2.6 Statistical Analysis
Random effects model with inverse variance method was used to pool studies’ adjusted RR, HR and OR and we supposed resemblance between OR and other relative measures such as RR or HR because aortic diseases were rare events.[13] So, using OR, RR or HR based on propensity score matching or adjusting whenever available or from adjusted multivariate analysis when propensity score matching was not obtainable. We calculated ORs with 95% confidence intervals (CIs) for overall effect estimate. Heterogeneity across studies was quantified using the I2 statistic; I2 >50% was considered as considerable heterogeneity.[14] P < .05 was considered statistically meaning for total included analyses, except where otherwise specified. All statistical analyses were conduct in STATA (Stata Version 14.0; Stata Corporation, College Station, TX, USA).

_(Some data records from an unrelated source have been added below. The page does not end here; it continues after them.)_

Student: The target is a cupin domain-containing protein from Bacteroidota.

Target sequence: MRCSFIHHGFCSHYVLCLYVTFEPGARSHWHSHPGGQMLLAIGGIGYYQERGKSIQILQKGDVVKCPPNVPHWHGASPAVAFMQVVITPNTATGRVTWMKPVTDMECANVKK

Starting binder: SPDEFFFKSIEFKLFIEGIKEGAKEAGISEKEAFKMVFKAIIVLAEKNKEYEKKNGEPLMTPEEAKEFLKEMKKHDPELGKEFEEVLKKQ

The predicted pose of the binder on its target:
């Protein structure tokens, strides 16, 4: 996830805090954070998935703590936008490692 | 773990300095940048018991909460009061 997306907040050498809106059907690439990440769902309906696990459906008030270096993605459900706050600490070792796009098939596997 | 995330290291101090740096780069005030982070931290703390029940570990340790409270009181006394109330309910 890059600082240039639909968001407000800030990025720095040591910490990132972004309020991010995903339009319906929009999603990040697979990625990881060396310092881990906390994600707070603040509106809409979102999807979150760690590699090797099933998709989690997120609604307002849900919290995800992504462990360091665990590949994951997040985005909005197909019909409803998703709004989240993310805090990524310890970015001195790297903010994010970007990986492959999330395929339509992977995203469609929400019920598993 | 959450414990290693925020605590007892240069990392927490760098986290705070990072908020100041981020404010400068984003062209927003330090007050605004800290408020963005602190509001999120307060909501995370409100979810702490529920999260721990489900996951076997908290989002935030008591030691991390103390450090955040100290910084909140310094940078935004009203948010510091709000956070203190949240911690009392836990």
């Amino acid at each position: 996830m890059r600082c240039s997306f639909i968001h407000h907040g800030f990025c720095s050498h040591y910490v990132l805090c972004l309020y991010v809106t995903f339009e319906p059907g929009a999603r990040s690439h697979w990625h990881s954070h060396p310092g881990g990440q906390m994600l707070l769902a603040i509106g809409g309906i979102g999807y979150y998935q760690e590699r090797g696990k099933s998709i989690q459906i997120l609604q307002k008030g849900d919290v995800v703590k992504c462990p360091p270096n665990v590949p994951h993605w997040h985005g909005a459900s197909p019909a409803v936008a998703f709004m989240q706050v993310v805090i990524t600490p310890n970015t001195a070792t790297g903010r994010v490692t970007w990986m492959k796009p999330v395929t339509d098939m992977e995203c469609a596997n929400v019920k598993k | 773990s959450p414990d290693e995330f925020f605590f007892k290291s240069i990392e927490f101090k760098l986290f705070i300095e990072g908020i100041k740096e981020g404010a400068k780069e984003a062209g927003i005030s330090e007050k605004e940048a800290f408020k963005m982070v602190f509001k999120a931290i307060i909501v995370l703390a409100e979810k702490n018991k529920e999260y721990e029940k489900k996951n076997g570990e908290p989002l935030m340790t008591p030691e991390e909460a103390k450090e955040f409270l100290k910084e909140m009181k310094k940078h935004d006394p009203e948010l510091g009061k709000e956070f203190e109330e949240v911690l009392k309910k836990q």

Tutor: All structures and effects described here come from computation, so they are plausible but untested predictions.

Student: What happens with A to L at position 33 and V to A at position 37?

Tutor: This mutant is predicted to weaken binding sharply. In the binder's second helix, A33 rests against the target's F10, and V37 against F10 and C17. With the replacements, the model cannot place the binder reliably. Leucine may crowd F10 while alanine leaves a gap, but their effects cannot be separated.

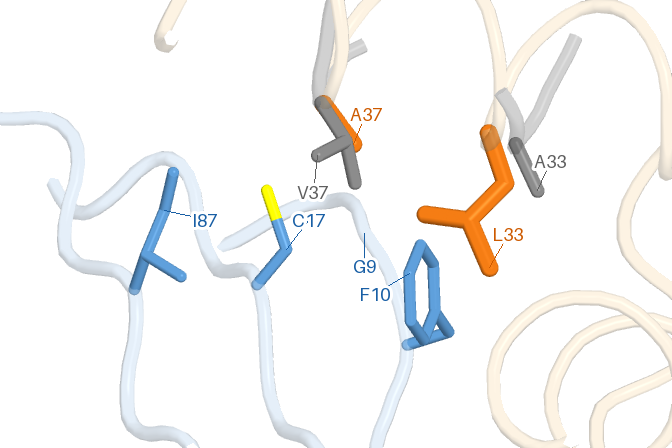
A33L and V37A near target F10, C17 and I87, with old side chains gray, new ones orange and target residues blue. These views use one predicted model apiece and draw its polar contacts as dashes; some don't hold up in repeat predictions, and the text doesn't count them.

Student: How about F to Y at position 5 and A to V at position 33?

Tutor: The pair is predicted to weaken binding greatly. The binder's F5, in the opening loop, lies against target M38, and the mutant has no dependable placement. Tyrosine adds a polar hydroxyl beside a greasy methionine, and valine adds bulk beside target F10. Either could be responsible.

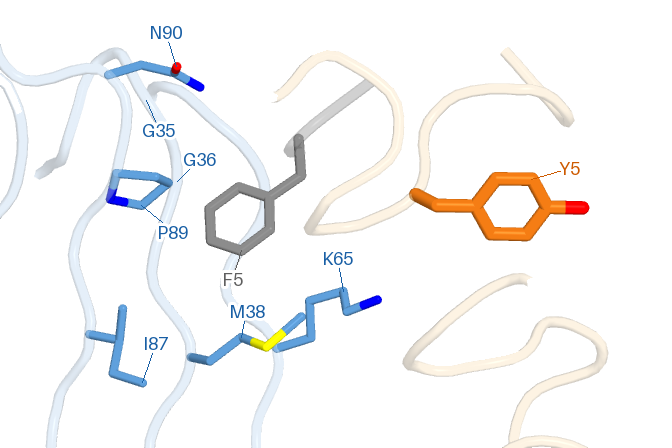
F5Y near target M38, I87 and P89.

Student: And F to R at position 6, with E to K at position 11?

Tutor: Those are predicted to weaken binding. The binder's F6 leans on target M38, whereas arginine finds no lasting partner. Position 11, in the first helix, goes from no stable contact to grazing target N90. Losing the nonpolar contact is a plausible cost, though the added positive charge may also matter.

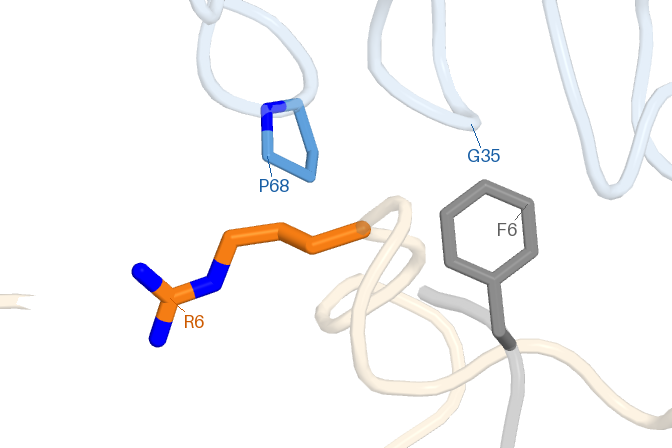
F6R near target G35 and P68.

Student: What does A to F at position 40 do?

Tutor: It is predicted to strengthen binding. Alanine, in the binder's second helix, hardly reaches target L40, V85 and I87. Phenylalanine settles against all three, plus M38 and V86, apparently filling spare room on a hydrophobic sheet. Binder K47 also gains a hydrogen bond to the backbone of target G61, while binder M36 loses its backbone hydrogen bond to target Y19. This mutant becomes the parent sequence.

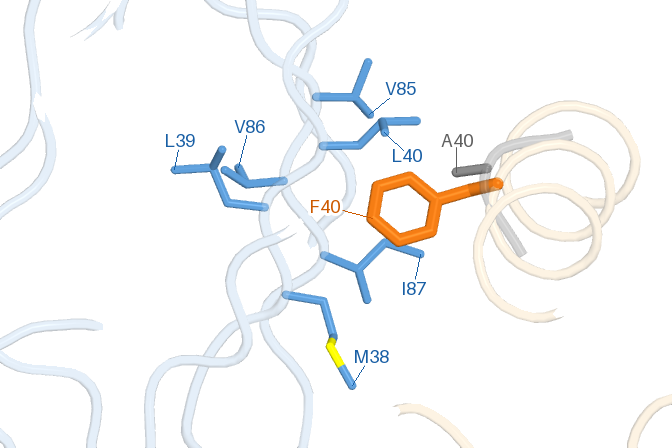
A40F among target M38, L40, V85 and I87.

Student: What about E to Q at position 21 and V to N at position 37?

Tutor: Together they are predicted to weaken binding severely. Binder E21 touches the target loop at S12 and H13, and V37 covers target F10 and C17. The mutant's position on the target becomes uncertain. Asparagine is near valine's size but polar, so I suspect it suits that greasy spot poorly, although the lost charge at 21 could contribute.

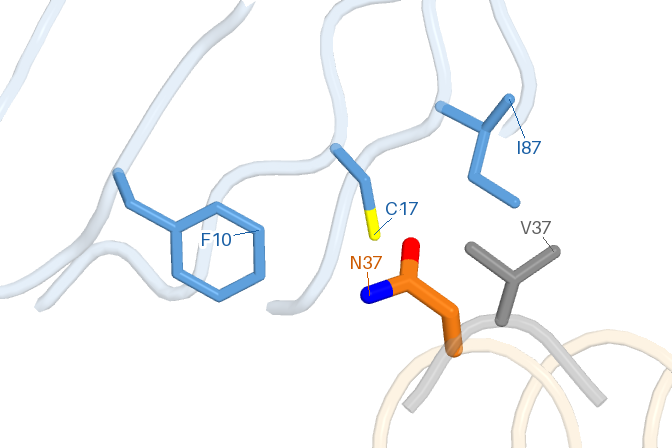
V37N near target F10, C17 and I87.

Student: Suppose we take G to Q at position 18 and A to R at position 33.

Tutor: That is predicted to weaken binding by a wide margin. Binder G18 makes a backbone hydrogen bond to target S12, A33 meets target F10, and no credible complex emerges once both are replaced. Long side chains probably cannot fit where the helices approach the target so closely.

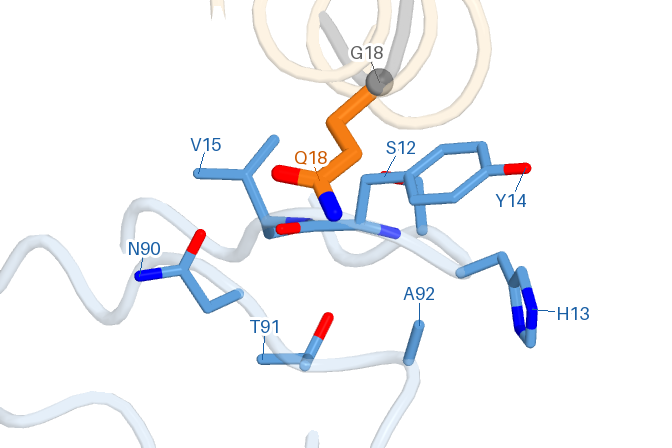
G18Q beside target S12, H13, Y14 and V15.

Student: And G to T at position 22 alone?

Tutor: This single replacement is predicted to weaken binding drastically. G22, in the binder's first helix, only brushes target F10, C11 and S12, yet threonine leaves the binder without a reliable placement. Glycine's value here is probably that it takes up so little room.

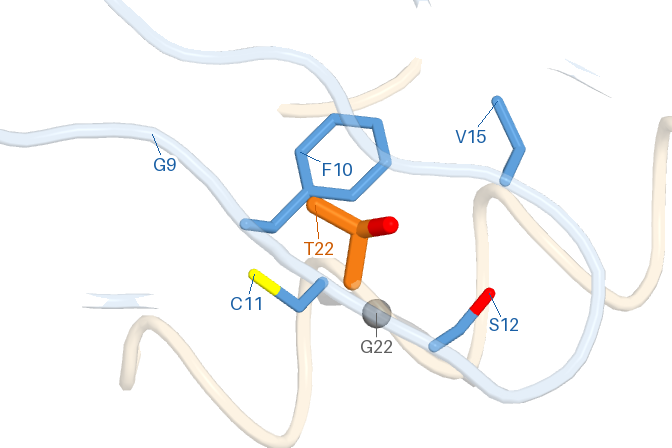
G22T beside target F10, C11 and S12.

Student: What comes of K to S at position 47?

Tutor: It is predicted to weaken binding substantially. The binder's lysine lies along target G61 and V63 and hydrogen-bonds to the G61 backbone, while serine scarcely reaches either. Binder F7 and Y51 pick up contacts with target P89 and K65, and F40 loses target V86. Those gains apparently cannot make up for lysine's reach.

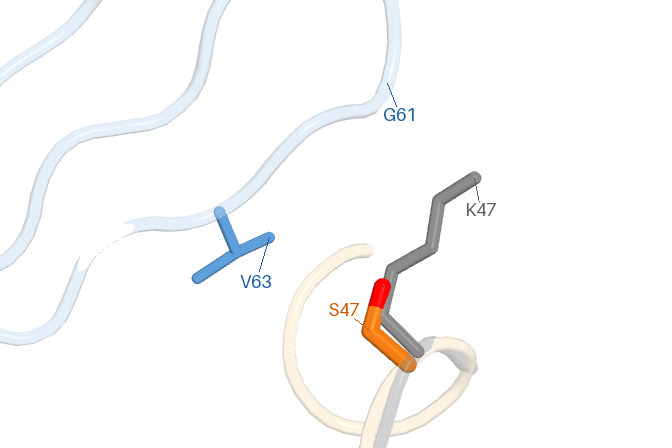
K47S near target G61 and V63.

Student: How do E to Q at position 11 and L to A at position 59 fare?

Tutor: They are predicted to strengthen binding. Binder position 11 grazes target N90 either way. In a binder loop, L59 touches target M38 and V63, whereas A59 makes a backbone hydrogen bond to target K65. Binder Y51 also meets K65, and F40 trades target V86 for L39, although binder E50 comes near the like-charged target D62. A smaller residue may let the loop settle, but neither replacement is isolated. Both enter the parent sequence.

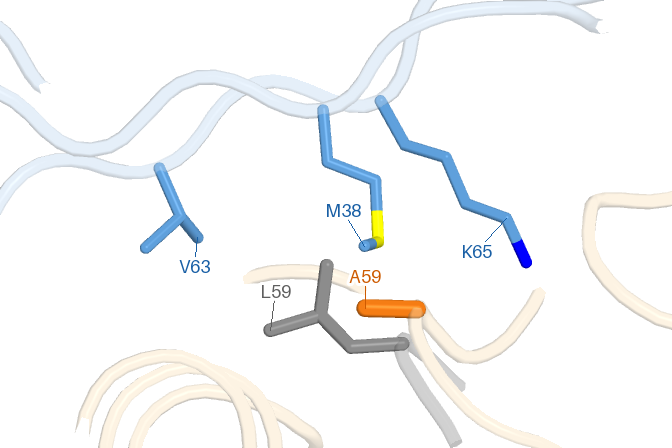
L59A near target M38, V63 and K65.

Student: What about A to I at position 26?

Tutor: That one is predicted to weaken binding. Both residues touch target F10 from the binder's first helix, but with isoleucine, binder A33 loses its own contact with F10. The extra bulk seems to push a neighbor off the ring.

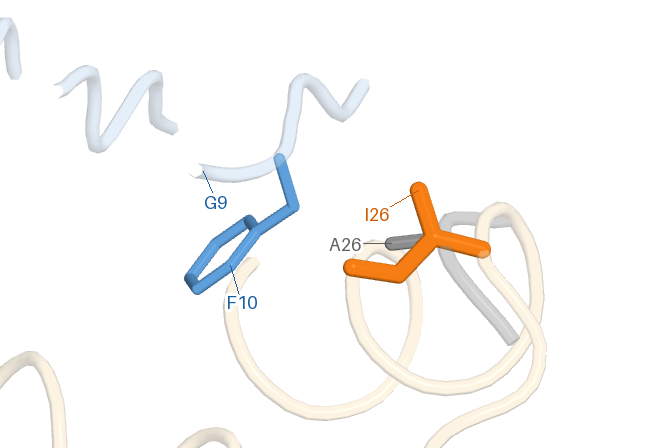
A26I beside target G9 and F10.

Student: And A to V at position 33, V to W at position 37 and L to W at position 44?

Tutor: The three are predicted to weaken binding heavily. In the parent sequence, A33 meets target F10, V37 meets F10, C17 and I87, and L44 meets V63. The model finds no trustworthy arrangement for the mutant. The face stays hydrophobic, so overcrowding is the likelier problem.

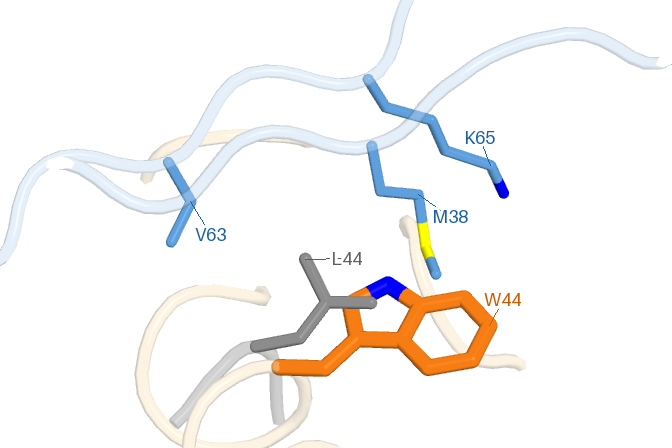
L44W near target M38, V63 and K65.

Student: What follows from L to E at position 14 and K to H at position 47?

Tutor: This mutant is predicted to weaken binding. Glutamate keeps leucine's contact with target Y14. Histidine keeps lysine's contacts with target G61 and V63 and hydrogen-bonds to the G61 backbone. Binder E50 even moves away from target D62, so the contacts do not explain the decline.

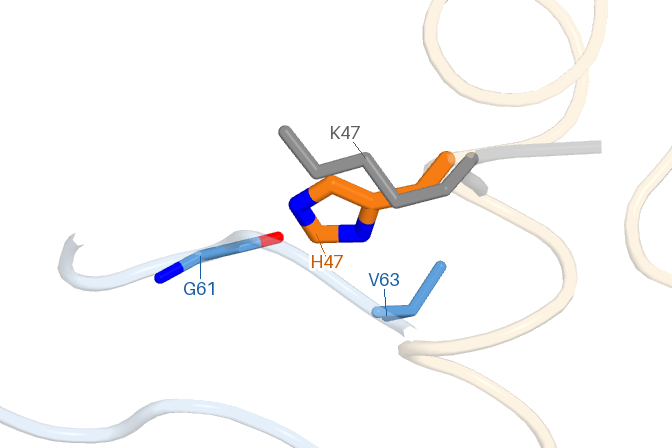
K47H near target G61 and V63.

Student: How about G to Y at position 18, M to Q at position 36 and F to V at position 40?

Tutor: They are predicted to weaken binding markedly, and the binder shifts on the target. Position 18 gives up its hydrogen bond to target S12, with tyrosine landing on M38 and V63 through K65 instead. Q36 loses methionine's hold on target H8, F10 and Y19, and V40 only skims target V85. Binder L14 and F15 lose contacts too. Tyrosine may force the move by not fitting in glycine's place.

We conducted the number needed to treat to harm (NNTH) [15] and its 95% CI to estimate an absolute measure of effect because the OR represented a relative measure of effect. The NNTH means the number of patients needed to be treated with fluoroquinolones for one additional patient to have an adverse event. We used the pooled ORs to calculate the NNTH using the Rx software to convert the ORs to the NNTH.[16] The baseline risk was acquired from the no antibiotic group or exposure to other antibiotics in the population-based studies.